Take the line with "D17F near the" and every line after it in the data. Transcribe them exactly, through the last.

=== Section Start ===

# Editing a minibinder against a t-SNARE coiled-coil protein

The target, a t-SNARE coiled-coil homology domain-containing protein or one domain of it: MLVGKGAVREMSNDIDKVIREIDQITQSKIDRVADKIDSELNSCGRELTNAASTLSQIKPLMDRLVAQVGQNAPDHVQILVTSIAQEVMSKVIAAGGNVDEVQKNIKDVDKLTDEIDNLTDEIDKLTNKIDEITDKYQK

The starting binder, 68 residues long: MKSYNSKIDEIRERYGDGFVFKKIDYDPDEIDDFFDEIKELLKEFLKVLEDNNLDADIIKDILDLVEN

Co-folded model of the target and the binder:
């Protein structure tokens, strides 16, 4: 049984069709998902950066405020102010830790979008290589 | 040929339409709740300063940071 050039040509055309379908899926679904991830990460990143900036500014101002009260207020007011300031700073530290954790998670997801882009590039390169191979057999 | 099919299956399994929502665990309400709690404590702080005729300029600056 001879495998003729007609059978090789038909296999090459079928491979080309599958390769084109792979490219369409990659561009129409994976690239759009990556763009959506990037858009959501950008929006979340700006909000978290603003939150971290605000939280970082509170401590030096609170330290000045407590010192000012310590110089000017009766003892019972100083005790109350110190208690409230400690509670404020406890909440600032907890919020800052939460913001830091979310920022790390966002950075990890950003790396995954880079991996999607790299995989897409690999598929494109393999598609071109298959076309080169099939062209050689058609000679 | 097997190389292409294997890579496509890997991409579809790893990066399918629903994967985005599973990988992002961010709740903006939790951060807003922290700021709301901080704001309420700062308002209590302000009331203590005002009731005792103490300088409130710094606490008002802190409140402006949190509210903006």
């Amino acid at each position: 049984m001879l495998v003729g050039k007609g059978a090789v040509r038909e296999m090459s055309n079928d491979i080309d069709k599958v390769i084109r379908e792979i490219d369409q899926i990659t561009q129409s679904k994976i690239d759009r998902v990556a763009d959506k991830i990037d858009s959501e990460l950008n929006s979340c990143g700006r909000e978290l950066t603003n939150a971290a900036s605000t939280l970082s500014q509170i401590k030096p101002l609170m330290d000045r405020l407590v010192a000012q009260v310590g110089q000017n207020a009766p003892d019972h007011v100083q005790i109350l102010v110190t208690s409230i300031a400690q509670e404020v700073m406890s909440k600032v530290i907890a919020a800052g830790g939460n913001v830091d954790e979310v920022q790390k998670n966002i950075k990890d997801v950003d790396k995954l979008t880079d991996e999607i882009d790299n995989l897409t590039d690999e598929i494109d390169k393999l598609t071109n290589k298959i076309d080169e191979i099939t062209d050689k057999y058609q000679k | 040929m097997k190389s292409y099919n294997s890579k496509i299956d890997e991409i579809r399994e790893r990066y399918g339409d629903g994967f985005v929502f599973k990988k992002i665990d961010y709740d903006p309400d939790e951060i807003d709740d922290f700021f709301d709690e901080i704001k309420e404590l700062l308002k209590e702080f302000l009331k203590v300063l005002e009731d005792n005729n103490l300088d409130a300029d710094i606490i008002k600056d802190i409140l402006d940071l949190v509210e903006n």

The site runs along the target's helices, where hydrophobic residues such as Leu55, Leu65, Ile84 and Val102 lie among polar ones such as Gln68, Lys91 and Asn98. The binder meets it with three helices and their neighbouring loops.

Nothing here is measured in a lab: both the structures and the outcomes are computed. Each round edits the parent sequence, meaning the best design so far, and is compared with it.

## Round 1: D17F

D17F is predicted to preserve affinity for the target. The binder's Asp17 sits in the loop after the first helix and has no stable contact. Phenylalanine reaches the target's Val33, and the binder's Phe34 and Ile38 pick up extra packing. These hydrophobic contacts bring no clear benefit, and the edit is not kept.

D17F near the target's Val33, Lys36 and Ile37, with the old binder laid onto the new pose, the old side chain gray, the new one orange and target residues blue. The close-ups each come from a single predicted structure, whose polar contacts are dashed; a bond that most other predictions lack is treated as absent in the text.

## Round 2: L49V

=== Section End ===

RESPONSE BOX:
D17F near the target's Val33, Lys36 and Ile37, with the old binder laid onto the new pose, the old side chain gray, the new one orange and target residues blue. The close-ups each come from a single predicted structure, whose polar contacts are dashed; a bond that most other predictions lack is treated as absent in the text.

## Round 2: L49V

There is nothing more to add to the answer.